In the pipeline extraction steam shall be installed check valve to prevent backflow from the steam. For example in the case of load rejection above, the flow of water back into the turbine, especially on the side of the superheater turbine will cause a termal stress on the steam turbine components.
The check valve is commonly using Swing Check Valve or Power Assisted Swing Check Valve type. Swing Check Valve opens up by the large differences in steam pressure. And in the event of steam flow interuption (as in the case of load rejection) this check valve will close as the result of the weight of the valve itself. While the Power Assisted Swing Check Valve uses additional actuators to close the valve. Otherwise, to open the valve does not need to use the actuator. It will open by the pressure difference of the steam flow in the pipe.

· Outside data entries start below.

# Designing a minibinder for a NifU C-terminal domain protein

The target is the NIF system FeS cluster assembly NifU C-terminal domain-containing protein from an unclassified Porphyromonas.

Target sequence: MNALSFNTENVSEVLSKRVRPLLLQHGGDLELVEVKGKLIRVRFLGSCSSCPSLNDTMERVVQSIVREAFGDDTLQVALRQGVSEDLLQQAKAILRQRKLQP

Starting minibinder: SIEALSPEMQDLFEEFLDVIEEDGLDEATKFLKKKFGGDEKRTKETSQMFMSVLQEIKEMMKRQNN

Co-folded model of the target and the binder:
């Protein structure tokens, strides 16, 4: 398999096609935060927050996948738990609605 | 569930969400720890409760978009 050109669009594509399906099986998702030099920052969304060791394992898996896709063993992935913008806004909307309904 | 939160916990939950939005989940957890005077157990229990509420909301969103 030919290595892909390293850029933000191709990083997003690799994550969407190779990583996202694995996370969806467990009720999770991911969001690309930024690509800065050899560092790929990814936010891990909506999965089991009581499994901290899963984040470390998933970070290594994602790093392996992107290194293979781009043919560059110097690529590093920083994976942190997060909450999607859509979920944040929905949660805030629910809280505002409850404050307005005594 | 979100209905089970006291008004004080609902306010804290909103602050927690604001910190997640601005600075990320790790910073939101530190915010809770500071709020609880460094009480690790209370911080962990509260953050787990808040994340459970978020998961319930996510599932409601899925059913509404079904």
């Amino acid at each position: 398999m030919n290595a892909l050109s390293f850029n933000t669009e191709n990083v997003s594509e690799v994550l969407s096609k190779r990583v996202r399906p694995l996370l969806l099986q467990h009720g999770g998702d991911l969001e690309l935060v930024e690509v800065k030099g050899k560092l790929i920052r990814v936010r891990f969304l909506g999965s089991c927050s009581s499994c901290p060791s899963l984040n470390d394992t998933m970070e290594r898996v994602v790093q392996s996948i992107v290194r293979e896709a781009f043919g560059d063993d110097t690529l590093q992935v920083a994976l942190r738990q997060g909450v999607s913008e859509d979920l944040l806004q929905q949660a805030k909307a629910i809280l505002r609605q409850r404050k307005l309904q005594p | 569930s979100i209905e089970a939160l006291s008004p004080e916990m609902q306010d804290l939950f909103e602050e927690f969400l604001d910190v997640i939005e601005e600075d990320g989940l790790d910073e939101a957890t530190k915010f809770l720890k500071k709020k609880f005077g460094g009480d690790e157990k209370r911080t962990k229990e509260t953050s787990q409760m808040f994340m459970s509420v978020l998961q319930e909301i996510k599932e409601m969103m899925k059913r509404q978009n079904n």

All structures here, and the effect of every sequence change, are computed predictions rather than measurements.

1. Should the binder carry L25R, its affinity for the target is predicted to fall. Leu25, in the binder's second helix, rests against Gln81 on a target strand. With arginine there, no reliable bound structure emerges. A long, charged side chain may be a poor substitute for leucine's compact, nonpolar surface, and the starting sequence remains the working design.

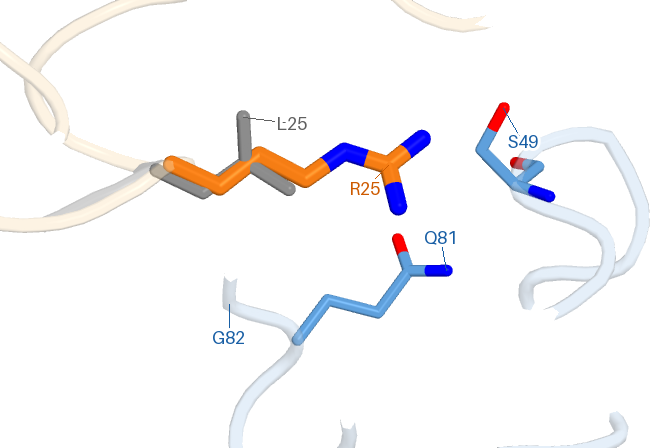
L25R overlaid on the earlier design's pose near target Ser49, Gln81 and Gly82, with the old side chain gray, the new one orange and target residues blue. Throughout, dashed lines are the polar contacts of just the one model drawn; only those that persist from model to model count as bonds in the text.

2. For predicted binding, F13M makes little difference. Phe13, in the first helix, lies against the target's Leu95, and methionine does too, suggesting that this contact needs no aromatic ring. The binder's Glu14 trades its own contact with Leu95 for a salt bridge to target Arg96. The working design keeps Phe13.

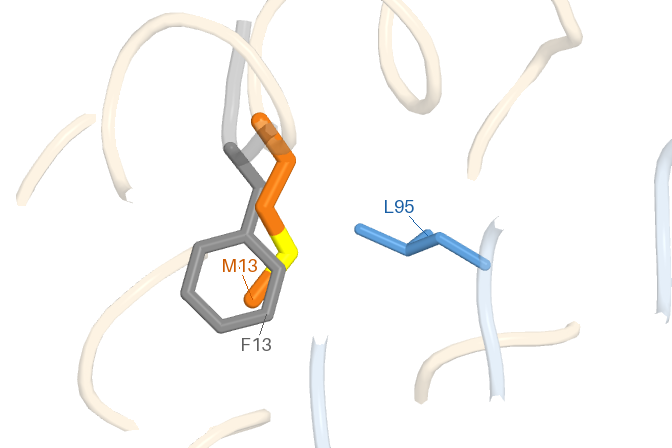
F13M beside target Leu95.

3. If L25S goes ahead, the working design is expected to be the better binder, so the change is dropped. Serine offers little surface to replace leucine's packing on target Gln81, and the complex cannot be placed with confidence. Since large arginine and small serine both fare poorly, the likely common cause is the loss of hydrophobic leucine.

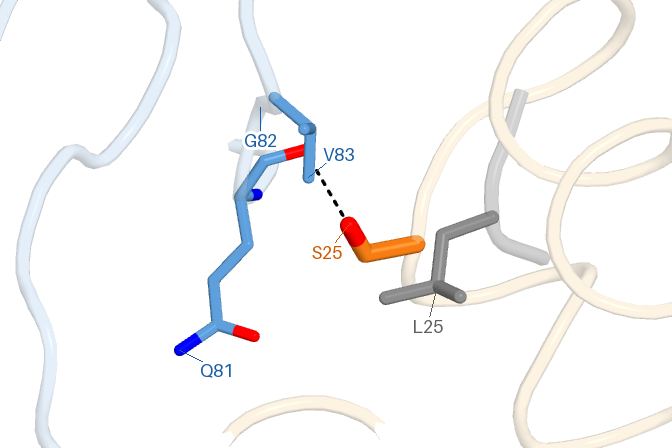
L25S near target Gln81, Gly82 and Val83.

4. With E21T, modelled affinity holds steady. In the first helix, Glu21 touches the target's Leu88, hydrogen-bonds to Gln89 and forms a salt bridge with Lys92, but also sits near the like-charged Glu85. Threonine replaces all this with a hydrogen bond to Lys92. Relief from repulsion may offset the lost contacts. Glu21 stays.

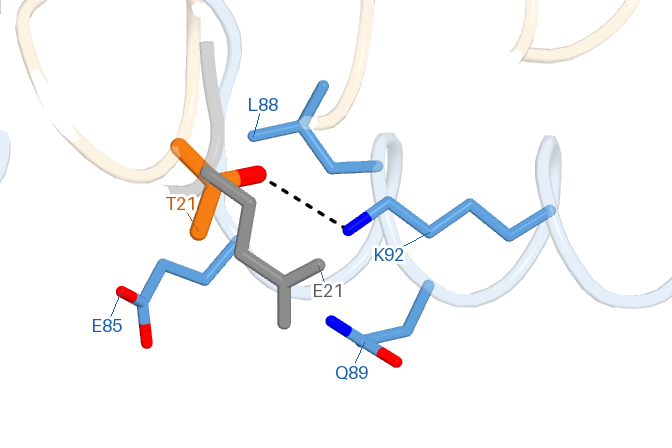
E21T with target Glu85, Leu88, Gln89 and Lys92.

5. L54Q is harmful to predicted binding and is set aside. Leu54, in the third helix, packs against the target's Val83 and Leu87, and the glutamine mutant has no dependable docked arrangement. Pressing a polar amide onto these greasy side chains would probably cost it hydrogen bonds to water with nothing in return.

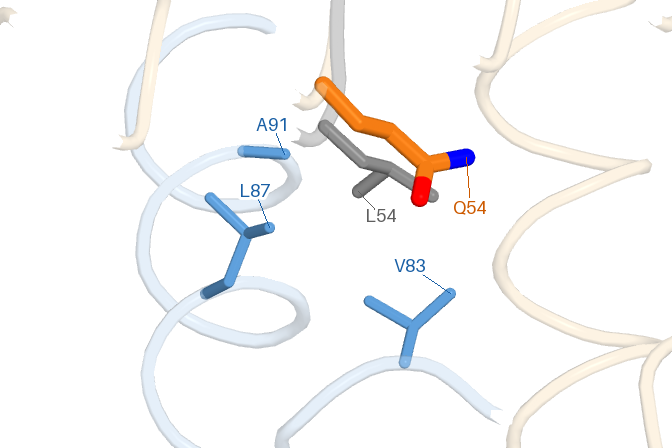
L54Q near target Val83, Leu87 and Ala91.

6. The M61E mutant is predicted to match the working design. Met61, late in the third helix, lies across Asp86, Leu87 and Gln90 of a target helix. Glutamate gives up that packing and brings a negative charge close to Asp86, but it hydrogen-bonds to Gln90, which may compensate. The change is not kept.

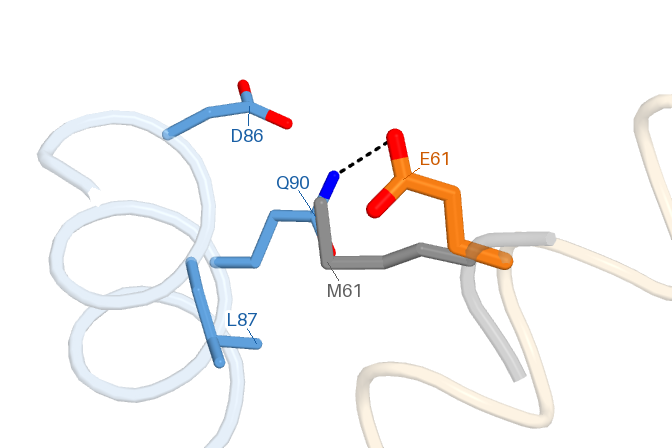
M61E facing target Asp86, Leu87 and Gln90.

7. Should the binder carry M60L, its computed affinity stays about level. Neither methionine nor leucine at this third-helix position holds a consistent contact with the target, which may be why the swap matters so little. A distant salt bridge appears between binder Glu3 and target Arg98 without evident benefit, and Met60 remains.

The steam turbine use bearing as a part to reduce friction between the shaft (the rotating part) with the casing (stator). Bearings are equipped with circulating and pressurized lubricating oil. To compensate the gravity of the turbine the journal bearing is used, whereas to compensate for the axial forces arising from the steam flow inside the turbine, thrust bearing is used.
6. Hydraulic Turning Gear
It is a mechanism to rotate the turbine rotor at initial start or at the time after shut down to prevent distortion/bending resulting from uncoordinated heating or cooling process on the rotor. This system uses a hydromatic motor whose rotating power comes from a high pressure hydraulic system.
7. Balance Piston
Balance Piston on steam turbine is to compensate the emergence of axial forces due to the flow of the steam insidenthe turbine. This component mitigates the work of thrust bearing.